--- EXERCISE ---
Exact copy, pictures excluded: reproduce every record below.

--- RECORDS FOR THE TASK ---
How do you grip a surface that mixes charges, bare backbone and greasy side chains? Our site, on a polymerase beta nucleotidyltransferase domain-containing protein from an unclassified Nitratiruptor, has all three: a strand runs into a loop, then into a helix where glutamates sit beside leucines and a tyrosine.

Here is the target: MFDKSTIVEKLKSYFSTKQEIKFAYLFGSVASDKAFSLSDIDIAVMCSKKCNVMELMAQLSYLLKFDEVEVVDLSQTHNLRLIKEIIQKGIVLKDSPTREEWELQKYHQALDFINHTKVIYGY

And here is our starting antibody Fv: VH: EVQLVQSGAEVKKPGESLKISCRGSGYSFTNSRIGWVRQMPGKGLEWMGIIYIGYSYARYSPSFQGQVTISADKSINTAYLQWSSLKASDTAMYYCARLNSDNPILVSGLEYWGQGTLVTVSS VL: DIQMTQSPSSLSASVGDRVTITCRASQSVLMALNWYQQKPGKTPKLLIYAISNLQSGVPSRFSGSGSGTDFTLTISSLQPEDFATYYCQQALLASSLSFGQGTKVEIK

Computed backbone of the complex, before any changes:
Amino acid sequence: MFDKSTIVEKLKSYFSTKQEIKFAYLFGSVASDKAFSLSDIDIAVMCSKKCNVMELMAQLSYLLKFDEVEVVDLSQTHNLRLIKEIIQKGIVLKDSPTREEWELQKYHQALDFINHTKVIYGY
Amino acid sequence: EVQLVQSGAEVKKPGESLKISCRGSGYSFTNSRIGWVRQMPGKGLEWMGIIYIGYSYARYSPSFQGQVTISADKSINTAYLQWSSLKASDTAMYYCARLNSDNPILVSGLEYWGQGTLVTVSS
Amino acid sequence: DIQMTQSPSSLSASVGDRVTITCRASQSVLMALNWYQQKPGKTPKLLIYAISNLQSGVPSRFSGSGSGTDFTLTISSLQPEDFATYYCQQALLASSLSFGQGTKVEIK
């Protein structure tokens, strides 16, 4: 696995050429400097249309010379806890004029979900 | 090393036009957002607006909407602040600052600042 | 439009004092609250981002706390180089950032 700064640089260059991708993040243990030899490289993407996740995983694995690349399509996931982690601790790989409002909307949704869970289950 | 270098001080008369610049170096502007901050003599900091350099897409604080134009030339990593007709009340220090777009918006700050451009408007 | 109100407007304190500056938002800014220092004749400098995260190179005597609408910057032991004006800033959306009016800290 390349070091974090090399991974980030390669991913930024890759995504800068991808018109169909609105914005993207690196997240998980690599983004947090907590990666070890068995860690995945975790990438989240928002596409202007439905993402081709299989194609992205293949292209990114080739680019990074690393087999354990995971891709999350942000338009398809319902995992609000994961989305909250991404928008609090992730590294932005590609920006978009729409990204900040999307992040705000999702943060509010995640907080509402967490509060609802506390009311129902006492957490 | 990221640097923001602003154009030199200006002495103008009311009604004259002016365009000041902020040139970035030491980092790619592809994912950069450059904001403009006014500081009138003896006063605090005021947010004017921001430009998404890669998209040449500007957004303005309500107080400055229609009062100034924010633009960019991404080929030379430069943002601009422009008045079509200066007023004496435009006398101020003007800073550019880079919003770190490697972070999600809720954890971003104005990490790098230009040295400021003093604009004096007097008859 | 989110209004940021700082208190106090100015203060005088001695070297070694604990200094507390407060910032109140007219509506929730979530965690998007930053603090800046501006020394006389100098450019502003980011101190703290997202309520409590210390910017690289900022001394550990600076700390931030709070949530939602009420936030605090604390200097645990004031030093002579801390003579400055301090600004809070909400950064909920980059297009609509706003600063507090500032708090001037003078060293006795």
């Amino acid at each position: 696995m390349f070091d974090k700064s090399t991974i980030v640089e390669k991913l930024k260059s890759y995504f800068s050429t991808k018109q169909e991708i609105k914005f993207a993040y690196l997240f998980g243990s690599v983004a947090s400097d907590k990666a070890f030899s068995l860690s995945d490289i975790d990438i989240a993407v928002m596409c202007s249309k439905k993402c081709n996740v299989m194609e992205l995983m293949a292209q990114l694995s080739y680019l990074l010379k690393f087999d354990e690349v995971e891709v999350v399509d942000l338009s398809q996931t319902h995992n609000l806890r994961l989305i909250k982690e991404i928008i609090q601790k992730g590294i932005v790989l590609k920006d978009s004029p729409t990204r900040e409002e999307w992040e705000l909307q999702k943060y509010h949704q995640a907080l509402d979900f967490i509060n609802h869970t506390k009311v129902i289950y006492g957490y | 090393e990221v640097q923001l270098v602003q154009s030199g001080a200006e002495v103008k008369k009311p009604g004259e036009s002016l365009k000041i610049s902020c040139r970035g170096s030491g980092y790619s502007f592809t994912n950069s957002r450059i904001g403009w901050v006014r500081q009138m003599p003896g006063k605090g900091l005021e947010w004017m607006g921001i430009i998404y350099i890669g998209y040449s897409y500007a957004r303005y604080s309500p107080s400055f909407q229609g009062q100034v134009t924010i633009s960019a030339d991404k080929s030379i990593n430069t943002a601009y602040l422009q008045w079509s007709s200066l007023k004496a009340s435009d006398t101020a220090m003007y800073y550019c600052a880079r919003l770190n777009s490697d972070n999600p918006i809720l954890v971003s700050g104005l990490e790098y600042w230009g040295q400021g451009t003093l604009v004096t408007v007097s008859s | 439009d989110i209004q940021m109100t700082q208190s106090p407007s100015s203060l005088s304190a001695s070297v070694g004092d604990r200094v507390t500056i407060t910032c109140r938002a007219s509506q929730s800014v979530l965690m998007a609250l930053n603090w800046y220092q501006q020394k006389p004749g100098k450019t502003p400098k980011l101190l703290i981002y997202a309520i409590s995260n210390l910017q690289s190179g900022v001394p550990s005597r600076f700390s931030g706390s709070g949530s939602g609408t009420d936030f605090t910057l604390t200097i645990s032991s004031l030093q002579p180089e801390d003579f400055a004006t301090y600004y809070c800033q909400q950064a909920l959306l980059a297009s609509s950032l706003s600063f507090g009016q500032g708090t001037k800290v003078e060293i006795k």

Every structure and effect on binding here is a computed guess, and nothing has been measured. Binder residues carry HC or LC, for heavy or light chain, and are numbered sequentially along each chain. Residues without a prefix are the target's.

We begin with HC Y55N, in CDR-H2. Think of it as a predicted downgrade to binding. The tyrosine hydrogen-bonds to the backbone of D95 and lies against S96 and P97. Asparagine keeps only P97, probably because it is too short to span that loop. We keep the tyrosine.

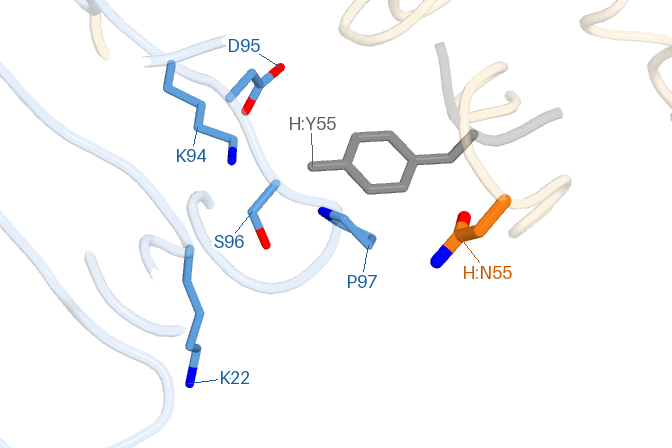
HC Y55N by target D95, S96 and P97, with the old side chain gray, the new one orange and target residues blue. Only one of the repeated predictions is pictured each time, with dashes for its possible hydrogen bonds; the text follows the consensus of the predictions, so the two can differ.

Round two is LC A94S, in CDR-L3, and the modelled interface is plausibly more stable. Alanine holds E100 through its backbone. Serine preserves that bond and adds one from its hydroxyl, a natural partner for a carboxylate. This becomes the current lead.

--- REPLY TO THE TASK ---
How do you grip a surface that mixes charges, bare backbone and greasy side chains? Our site, on a polymerase beta nucleotidyltransferase domain-containing protein from an unclassified Nitratiruptor, has all three: a strand runs into a loop, then into a helix where glutamates sit beside leucines and a tyrosine.

Here is the target: MFDKSTIVEKLKSYFSTKQEIKFAYLFGSVASDKAFSLSDIDIAVMCSKKCNVMELMAQLSYLLKFDEVEVVDLSQTHNLRLIKEIIQKGIVLKDSPTREEWELQKYHQALDFINHTKVIYGY

And here is our starting antibody Fv: VH: EVQLVQSGAEVKKPGESLKISCRGSGYSFTNSRIGWVRQMPGKGLEWMGIIYIGYSYARYSPSFQGQVTISADKSINTAYLQWSSLKASDTAMYYCARLNSDNPILVSGLEYWGQGTLVTVSS VL: DIQMTQSPSSLSASVGDRVTITCRASQSVLMALNWYQQKPGKTPKLLIYAISNLQSGVPSRFSGSGSGTDFTLTISSLQPEDFATYYCQQALLASSLSFGQGTKVEIK

Computed backbone of the complex, before any changes:
Amino acid sequence: MFDKSTIVEKLKSYFSTKQEIKFAYLFGSVASDKAFSLSDIDIAVMCSKKCNVMELMAQLSYLLKFDEVEVVDLSQTHNLRLIKEIIQKGIVLKDSPTREEWELQKYHQALDFINHTKVIYGY
Amino acid sequence: EVQLVQSGAEVKKPGESLKISCRGSGYSFTNSRIGWVRQMPGKGLEWMGIIYIGYSYARYSPSFQGQVTISADKSINTAYLQWSSLKASDTAMYYCARLNSDNPILVSGLEYWGQGTLVTVSS
Amino acid sequence: DIQMTQSPSSLSASVGDRVTITCRASQSVLMALNWYQQKPGKTPKLLIYAISNLQSGVPSRFSGSGSGTDFTLTISSLQPEDFATYYCQQALLASSLSFGQGTKVEIK
């Protein structure tokens, strides 16, 4: 696995050429400097249309010379806890004029979900 | 090393036009957002607006909407602040600052600042 | 439009004092609250981002706390180089950032 700064640089260059991708993040243990030899490289993407996740995983694995690349399509996931982690601790790989409002909307949704869970289950 | 270098001080008369610049170096502007901050003599900091350099897409604080134009030339990593007709009340220090777009918006700050451009408007 | 109100407007304190500056938002800014220092004749400098995260190179005597609408910057032991004006800033959306009016800290 390349070091974090090399991974980030390669991913930024890759995504800068991808018109169909609105914005993207690196997240998980690599983004947090907590990666070890068995860690995945975790990438989240928002596409202007439905993402081709299989194609992205293949292209990114080739680019990074690393087999354990995971891709999350942000338009398809319902995992609000994961989305909250991404928008609090992730590294932005590609920006978009729409990204900040999307992040705000999702943060509010995640907080509402967490509060609802506390009311129902006492957490 | 990221640097923001602003154009030199200006002495103008009311009604004259002016365009000041902020040139970035030491980092790619592809994912950069450059904001403009006014500081009138003896006063605090005021947010004017921001430009998404890669998209040449500007957004303005309500107080400055229609009062100034924010633009960019991404080929030379430069943002601009422009008045079509200066007023004496435009006398101020003007800073550019880079919003770190490697972070999600809720954890971003104005990490790098230009040295400021003093604009004096007097008859 | 989110209004940021700082208190106090100015203060005088001695070297070694604990200094507390407060910032109140007219509506929730979530965690998007930053603090800046501006020394006389100098450019502003980011101190703290997202309520409590210390910017690289900022001394550990600076700390931030709070949530939602009420936030605090604390200097645990004031030093002579801390003579400055301090600004809070909400950064909920980059297009609509706003600063507090500032708090001037003078060293006795």
């Amino acid at each position: 696995m390349f070091d974090k700064s090399t991974i980030v640089e390669k991913l930024k260059s890759y995504f800068s050429t991808k018109q169909e991708i609105k914005f993207a993040y690196l997240f998980g243990s690599v983004a947090s400097d907590k990666a070890f030899s068995l860690s995945d490289i975790d990438i989240a993407v928002m596409c202007s249309k439905k993402c081709n996740v299989m194609e992205l995983m293949a292209q990114l694995s080739y680019l990074l010379k690393f087999d354990e690349v995971e891709v999350v399509d942000l338009s398809q996931t319902h995992n609000l806890r994961l989305i909250k982690e991404i928008i609090q601790k992730g590294i932005v790989l590609k920006d978009s004029p729409t990204r900040e409002e999307w992040e705000l909307q999702k943060y509010h949704q995640a907080l509402d979900f967490i509060n609802h869970t506390k009311v129902i289950y006492g957490y | 090393e990221v640097q923001l270098v602003q154009s030199g001080a200006e002495v103008k008369k009311p009604g004259e036009s002016l365009k000041i610049s902020c040139r970035g170096s030491g980092y790619s502007f592809t994912n950069s957002r450059i904001g403009w901050v006014r500081q009138m003599p003896g006063k605090g900091l005021e947010w004017m607006g921001i430009i998404y350099i890669g998209y040449s897409y500007a957004r303005y604080s309500p107080s400055f909407q229609g009062q100034v134009t924010i633009s960019a030339d991404k080929s030379i990593n430069t943002a601009y602040l422009q008045w079509s007709s200066l007023k004496a009340s435009d006398t101020a220090m003007y800073y550019c600052a880079r919003l770190n777009s490697d972070n999600p918006i809720l954890v971003s700050g104005l990490e790098y600042w230009g040295q400021g451009t003093l604009v004096t408007v007097s008859s | 439009d989110i209004q940021m109100t700082q208190s106090p407007s100015s203060l005088s304190a001695s070297v070694g004092d604990r200094v507390t500056i407060t910032c109140r938002a007219s509506q929730s800014v979530l965690m998007a609250l930053n603090w800046y220092q501006q020394k006389p004749g100098k450019t502003p400098k980011l101190l703290i981002y997202a309520i409590s995260n210390l910017q690289s190179g900022v001394p550990s005597r600076f700390s931030g706390s709070g949530s939602g609408t009420d936030f605090t910057l604390t200097i645990s032991s004031l030093q002579p180089e801390d003579f400055a004006t301090y600004y809070c800033q909400q950064a909920l959306l980059a297009s609509s950032l706003s600063f507090g009016q500032g708090t001037k800290v003078e060293i006795k």

Every structure and effect on binding here is a computed guess, and nothing has been measured. Binder residues carry HC or LC, for heavy or light chain, and are numbered sequentially along each chain. Residues without a prefix are the target's.

We begin with HC Y55N, in CDR-H2. Think of it as a predicted downgrade to binding. The tyrosine hydrogen-bonds to the backbone of D95 and lies against S96 and P97. Asparagine keeps only P97, probably because it is too short to span that loop. We keep the tyrosine.

HC Y55N by target D95, S96 and P97, with the old side chain gray, the new one orange and target residues blue. Only one of the repeated predictions is pictured each time, with dashes for its possible hydrogen bonds; the text follows the consensus of the predictions, so the two can differ.

Round two is LC A94S, in CDR-L3, and the modelled interface is plausibly more stable. Alanine holds E100 through its backbone. Serine preserves that bond and adds one from its hydroxyl, a natural partner for a carboxylate. This becomes the current lead.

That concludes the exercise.